▶ Problem details:
From the material below, return every line that includes "residues".

▶ Supplied records:
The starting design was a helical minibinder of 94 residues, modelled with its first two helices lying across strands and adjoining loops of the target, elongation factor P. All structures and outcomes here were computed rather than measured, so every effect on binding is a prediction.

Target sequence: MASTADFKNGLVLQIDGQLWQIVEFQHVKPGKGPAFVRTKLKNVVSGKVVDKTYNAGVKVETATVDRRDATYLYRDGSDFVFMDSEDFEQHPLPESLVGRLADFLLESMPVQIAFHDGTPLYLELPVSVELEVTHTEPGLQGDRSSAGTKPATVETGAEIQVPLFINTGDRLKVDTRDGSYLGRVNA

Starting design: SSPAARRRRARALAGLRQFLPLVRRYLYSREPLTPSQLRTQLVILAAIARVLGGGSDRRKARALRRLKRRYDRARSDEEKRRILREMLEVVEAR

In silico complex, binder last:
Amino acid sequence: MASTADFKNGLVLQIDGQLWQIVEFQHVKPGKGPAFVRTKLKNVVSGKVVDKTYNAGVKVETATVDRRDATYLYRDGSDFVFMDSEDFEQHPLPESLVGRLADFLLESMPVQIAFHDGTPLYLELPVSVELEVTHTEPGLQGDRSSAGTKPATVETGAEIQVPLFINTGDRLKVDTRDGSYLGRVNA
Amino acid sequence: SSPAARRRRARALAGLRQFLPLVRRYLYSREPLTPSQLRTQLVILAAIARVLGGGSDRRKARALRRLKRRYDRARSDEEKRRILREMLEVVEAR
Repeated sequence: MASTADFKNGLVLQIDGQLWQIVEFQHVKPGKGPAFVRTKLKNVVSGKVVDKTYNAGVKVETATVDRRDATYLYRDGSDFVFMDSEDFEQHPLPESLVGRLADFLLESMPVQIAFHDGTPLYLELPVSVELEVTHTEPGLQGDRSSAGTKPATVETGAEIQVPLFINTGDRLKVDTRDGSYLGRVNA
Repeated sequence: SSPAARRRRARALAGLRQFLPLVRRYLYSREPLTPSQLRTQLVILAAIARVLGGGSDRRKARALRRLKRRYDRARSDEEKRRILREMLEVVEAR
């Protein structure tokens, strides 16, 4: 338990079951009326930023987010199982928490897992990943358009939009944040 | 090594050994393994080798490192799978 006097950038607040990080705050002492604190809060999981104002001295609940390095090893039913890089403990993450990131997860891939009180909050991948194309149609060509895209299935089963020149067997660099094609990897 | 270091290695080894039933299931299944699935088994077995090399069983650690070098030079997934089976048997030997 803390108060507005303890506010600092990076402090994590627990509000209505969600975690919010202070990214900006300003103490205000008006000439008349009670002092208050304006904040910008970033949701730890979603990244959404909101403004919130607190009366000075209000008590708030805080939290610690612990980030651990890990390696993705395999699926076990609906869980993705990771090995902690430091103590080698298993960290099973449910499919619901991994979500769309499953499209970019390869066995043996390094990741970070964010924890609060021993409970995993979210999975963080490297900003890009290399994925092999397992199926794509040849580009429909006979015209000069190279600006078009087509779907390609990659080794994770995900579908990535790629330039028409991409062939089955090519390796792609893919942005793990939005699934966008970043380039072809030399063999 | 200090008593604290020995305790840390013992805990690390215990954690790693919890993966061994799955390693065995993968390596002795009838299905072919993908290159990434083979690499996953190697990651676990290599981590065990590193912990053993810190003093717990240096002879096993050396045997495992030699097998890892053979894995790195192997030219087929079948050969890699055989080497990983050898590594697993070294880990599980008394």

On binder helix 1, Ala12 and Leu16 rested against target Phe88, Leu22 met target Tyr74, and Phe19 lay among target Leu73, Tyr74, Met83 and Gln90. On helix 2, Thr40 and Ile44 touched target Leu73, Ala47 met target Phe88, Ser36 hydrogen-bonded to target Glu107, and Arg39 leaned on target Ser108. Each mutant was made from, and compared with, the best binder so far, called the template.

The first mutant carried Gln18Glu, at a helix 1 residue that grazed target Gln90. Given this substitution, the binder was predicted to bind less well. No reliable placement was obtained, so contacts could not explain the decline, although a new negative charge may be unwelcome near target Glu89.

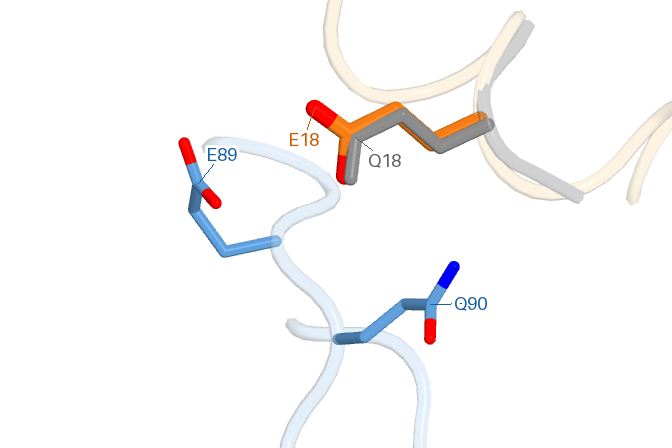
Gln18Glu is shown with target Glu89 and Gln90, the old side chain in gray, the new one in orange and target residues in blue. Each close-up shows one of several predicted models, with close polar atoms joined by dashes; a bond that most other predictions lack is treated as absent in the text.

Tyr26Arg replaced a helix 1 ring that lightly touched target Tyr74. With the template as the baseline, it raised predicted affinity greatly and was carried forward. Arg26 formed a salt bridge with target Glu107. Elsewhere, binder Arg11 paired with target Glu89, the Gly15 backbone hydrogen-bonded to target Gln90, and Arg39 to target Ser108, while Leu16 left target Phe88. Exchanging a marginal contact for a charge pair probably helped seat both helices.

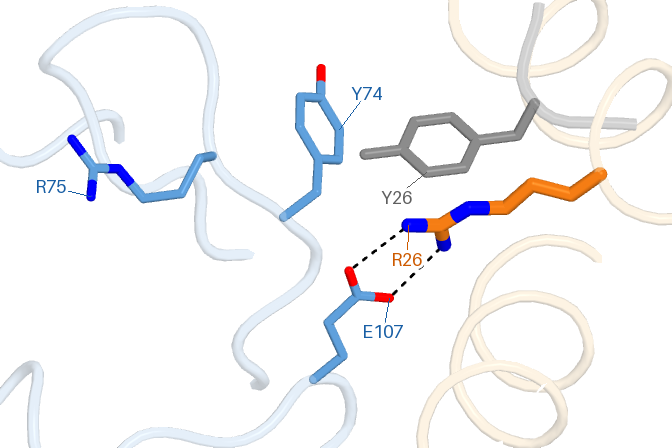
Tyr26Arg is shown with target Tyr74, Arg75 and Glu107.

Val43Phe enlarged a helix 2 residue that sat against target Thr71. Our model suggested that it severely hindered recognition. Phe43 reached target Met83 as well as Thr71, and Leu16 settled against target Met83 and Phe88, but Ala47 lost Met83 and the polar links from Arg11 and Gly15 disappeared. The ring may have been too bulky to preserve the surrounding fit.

▶ Solution to this exercise:
The starting design was a helical minibinder of 94 residues, modelled with its first two helices lying across strands and adjoining loops of the target, elongation factor P. All structures and outcomes here were computed rather than measured, so every effect on binding is a prediction.
Gln18Glu is shown with target Glu89 and Gln90, the old side chain in gray, the new one in orange and target residues in blue. Each close-up shows one of several predicted models, with close polar atoms joined by dashes; a bond that most other predictions lack is treated as absent in the text.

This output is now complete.